**EXERCISE PROMPT:**
Go through the data underneath and copy every line exactly.

===== STORED DATA

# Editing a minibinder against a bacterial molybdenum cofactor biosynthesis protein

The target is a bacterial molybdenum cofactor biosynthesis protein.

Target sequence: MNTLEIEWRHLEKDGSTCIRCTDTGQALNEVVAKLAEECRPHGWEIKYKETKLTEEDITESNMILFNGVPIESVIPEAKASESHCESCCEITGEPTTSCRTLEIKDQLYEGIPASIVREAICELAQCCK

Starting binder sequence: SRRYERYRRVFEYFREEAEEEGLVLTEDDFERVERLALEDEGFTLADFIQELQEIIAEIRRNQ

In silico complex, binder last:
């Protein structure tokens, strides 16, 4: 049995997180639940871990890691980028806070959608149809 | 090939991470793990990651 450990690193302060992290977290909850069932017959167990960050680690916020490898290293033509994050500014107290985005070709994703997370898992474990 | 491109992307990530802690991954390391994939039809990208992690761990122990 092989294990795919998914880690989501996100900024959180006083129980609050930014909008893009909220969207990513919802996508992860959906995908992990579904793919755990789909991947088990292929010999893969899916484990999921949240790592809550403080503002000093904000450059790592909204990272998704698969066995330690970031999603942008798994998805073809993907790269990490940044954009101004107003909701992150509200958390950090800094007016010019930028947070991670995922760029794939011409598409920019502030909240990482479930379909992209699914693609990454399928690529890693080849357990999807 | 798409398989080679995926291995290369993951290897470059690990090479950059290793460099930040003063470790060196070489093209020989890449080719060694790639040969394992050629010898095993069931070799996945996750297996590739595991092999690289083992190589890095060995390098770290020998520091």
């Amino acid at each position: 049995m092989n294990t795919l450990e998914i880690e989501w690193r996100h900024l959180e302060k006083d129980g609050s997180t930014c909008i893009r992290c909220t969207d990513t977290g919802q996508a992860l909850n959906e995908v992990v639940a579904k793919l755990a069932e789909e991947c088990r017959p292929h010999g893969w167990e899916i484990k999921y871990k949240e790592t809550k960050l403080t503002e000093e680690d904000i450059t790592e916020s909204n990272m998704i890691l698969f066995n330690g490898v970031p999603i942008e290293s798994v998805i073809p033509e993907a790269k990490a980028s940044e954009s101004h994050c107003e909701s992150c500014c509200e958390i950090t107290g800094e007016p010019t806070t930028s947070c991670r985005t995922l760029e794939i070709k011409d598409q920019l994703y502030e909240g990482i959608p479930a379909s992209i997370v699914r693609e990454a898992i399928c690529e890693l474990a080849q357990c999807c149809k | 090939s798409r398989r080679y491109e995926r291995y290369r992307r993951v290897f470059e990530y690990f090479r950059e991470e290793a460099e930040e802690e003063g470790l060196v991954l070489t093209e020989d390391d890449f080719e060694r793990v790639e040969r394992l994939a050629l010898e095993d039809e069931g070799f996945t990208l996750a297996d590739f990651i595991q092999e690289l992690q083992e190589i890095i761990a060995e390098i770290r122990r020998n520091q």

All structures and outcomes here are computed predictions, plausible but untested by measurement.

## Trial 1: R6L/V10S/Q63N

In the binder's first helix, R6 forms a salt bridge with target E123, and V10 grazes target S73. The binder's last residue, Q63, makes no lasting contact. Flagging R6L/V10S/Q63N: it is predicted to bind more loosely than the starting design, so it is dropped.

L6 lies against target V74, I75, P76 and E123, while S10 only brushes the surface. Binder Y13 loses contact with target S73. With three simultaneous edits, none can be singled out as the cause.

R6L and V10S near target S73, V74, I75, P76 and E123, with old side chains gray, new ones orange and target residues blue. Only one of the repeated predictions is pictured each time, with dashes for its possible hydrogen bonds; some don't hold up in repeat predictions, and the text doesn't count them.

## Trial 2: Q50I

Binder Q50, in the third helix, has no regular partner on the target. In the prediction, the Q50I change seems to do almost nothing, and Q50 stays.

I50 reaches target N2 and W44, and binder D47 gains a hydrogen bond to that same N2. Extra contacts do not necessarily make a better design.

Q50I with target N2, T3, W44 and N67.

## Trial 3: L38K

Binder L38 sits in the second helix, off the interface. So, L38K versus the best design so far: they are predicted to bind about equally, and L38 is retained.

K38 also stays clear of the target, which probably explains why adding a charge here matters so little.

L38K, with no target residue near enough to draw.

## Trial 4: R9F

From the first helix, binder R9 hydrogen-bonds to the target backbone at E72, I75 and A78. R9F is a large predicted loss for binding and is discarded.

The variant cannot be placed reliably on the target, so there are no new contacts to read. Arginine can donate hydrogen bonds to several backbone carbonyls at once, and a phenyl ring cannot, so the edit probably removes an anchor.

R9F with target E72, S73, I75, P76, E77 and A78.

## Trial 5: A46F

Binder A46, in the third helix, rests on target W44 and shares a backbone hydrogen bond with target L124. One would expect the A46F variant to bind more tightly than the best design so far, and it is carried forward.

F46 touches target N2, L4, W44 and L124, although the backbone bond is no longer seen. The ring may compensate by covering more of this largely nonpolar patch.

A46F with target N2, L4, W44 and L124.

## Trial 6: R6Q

==========

**PROBLEM SOLUTION:**
# Editing a minibinder against a bacterial molybdenum cofactor biosynthesis protein

The target is a bacterial molybdenum cofactor biosynthesis protein.

Target sequence: MNTLEIEWRHLEKDGSTCIRCTDTGQALNEVVAKLAEECRPHGWEIKYKETKLTEEDITESNMILFNGVPIESVIPEAKASESHCESCCEITGEPTTSCRTLEIKDQLYEGIPASIVREAICELAQCCK

Starting binder sequence: SRRYERYRRVFEYFREEAEEEGLVLTEDDFERVERLALEDEGFTLADFIQELQEIIAEIRRNQ

In silico complex, binder last:
């Protein structure tokens, strides 16, 4: 049995997180639940871990890691980028806070959608149809 | 090939991470793990990651 450990690193302060992290977290909850069932017959167990960050680690916020490898290293033509994050500014107290985005070709994703997370898992474990 | 491109992307990530802690991954390391994939039809990208992690761990122990 092989294990795919998914880690989501996100900024959180006083129980609050930014909008893009909220969207990513919802996508992860959906995908992990579904793919755990789909991947088990292929010999893969899916484990999921949240790592809550403080503002000093904000450059790592909204990272998704698969066995330690970031999603942008798994998805073809993907790269990490940044954009101004107003909701992150509200958390950090800094007016010019930028947070991670995922760029794939011409598409920019502030909240990482479930379909992209699914693609990454399928690529890693080849357990999807 | 798409398989080679995926291995290369993951290897470059690990090479950059290793460099930040003063470790060196070489093209020989890449080719060694790639040969394992050629010898095993069931070799996945996750297996590739595991092999690289083992190589890095060995390098770290020998520091």
């Amino acid at each position: 049995m092989n294990t795919l450990e998914i880690e989501w690193r996100h900024l959180e302060k006083d129980g609050s997180t930014c909008i893009r992290c909220t969207d990513t977290g919802q996508a992860l909850n959906e995908v992990v639940a579904k793919l755990a069932e789909e991947c088990r017959p292929h010999g893969w167990e899916i484990k999921y871990k949240e790592t809550k960050l403080t503002e000093e680690d904000i450059t790592e916020s909204n990272m998704i890691l698969f066995n330690g490898v970031p999603i942008e290293s798994v998805i073809p033509e993907a790269k990490a980028s940044e954009s101004h994050c107003e909701s992150c500014c509200e958390i950090t107290g800094e007016p010019t806070t930028s947070c991670r985005t995922l760029e794939i070709k011409d598409q920019l994703y502030e909240g990482i959608p479930a379909s992209i997370v699914r693609e990454a898992i399928c690529e890693l474990a080849q357990c999807c149809k | 090939s798409r398989r080679y491109e995926r291995y290369r992307r993951v290897f470059e990530y690990f090479r950059e991470e290793a460099e930040e802690e003063g470790l060196v991954l070489t093209e020989d390391d890449f080719e060694r793990v790639e040969r394992l994939a050629l010898e095993d039809e069931g070799f996945t990208l996750a297996d590739f990651i595991q092999e690289l992690q083992e190589i890095i761990a060995e390098i770290r122990r020998n520091q």

All structures and outcomes here are computed predictions, plausible but untested by measurement.

## Trial 1: R6L/V10S/Q63N

In the binder's first helix, R6 forms a salt bridge with target E123, and V10 grazes target S73. The binder's last residue, Q63, makes no lasting contact. Flagging R6L/V10S/Q63N: it is predicted to bind more loosely than the starting design, so it is dropped.

L6 lies against target V74, I75, P76 and E123, while S10 only brushes the surface. Binder Y13 loses contact with target S73. With three simultaneous edits, none can be singled out as the cause.

R6L and V10S near target S73, V74, I75, P76 and E123, with old side chains gray, new ones orange and target residues blue. Only one of the repeated predictions is pictured each time, with dashes for its possible hydrogen bonds; some don't hold up in repeat predictions, and the text doesn't count them.

## Trial 2: Q50I

Binder Q50, in the third helix, has no regular partner on the target. In the prediction, the Q50I change seems to do almost nothing, and Q50 stays.

I50 reaches target N2 and W44, and binder D47 gains a hydrogen bond to that same N2. Extra contacts do not necessarily make a better design.

Q50I with target N2, T3, W44 and N67.

## Trial 3: L38K

Binder L38 sits in the second helix, off the interface. So, L38K versus the best design so far: they are predicted to bind about equally, and L38 is retained.

K38 also stays clear of the target, which probably explains why adding a charge here matters so little.

L38K, with no target residue near enough to draw.

## Trial 4: R9F

From the first helix, binder R9 hydrogen-bonds to the target backbone at E72, I75 and A78. R9F is a large predicted loss for binding and is discarded.

The variant cannot be placed reliably on the target, so there are no new contacts to read. Arginine can donate hydrogen bonds to several backbone carbonyls at once, and a phenyl ring cannot, so the edit probably removes an anchor.

R9F with target E72, S73, I75, P76, E77 and A78.

## Trial 5: A46F

Binder A46, in the third helix, rests on target W44 and shares a backbone hydrogen bond with target L124. One would expect the A46F variant to bind more tightly than the best design so far, and it is carried forward.

F46 touches target N2, L4, W44 and L124, although the backbone bond is no longer seen. The ring may compensate by covering more of this largely nonpolar patch.

A46F with target N2, L4, W44 and L124.

## Trial 6: R6Q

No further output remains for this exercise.